* _Description of the task_:
Reading down the listing below, count the lines where the word "family" shows up, then give only that count.
┌──
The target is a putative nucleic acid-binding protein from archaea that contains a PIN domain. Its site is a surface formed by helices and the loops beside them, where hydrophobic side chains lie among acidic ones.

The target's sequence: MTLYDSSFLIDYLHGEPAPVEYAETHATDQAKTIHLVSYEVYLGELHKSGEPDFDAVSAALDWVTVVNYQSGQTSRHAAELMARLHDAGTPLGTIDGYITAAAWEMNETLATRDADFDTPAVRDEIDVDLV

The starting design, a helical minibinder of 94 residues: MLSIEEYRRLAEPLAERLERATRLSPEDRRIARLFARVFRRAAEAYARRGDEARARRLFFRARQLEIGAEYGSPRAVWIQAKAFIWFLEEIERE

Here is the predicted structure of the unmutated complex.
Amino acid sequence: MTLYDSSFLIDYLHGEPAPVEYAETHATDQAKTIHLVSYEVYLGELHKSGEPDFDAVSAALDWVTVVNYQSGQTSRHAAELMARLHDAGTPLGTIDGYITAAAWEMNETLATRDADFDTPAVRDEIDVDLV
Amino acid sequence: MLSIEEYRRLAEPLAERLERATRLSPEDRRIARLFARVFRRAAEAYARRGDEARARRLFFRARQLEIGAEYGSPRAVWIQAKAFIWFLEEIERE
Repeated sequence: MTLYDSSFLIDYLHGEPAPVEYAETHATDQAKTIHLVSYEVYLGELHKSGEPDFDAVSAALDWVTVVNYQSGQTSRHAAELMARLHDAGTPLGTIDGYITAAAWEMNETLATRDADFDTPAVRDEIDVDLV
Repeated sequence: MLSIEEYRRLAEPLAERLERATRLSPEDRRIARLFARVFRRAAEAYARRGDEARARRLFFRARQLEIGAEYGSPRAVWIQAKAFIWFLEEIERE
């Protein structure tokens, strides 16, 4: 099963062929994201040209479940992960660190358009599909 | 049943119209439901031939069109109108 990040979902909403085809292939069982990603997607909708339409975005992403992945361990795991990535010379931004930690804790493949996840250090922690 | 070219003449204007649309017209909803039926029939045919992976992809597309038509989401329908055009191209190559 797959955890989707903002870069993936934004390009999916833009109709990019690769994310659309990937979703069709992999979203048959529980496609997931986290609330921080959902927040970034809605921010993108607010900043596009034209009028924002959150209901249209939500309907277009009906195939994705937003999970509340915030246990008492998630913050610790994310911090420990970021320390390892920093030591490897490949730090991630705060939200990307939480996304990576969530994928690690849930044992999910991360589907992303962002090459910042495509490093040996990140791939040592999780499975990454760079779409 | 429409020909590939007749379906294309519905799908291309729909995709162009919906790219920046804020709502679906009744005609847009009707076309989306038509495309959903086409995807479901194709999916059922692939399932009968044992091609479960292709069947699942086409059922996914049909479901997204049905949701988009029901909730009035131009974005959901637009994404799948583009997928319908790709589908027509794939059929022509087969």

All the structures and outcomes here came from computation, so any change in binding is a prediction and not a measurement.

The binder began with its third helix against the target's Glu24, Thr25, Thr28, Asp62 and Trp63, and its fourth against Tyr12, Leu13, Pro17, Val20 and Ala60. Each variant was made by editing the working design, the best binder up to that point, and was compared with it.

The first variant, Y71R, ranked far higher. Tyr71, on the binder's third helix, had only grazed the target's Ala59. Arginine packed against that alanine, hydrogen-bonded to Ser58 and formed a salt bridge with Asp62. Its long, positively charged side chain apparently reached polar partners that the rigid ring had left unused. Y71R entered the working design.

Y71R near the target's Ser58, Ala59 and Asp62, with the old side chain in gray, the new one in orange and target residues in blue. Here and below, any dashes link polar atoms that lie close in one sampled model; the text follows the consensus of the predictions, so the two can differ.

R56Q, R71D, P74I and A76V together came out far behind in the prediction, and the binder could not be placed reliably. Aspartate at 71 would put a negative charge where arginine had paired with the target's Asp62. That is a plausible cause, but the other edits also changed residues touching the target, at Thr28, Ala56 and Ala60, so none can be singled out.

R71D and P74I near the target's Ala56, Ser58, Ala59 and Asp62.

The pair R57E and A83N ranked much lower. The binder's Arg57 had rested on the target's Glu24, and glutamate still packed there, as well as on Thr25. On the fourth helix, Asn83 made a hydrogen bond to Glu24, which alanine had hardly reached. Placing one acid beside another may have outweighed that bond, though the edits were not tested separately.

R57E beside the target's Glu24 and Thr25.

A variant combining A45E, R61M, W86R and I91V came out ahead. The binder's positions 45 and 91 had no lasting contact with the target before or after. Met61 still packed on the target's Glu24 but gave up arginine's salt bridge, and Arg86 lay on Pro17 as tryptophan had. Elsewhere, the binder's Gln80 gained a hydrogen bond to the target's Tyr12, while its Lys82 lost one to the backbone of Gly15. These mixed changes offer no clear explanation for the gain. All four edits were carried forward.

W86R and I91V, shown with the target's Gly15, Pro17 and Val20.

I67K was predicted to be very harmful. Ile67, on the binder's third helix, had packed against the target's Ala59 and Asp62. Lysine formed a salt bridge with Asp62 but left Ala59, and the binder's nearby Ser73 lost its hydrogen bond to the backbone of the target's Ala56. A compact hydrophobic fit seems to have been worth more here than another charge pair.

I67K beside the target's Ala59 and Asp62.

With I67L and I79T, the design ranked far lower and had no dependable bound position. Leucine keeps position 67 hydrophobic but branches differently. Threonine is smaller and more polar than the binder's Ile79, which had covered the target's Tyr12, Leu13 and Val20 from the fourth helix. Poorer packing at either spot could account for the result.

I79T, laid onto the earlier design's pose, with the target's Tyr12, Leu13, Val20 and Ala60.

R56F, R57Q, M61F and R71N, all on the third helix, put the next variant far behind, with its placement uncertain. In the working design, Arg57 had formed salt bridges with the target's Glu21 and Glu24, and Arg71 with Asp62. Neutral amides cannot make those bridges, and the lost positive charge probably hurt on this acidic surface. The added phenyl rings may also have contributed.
└──
┌──
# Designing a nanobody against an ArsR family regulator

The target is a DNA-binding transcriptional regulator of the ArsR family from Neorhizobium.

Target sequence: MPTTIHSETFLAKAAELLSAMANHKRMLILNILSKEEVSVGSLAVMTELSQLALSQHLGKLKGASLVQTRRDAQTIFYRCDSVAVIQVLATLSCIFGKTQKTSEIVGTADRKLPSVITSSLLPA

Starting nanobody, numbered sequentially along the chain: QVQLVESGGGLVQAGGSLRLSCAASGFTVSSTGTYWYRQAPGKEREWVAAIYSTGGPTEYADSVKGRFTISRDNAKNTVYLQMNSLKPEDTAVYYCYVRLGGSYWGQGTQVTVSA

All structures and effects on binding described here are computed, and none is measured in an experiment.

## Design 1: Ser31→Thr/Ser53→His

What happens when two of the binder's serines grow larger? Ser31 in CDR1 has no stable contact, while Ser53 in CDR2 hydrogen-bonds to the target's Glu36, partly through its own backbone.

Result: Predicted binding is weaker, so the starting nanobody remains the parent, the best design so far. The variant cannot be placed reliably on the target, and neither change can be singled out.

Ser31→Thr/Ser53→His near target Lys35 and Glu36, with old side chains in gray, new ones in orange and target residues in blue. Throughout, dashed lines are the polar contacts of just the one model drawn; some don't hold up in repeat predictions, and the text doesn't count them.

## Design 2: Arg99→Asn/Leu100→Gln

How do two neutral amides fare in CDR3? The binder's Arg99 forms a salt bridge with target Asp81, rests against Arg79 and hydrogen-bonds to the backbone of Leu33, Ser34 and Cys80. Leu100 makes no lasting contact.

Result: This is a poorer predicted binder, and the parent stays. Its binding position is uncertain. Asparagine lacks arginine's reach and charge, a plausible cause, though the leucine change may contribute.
└──
* _Task response_:
2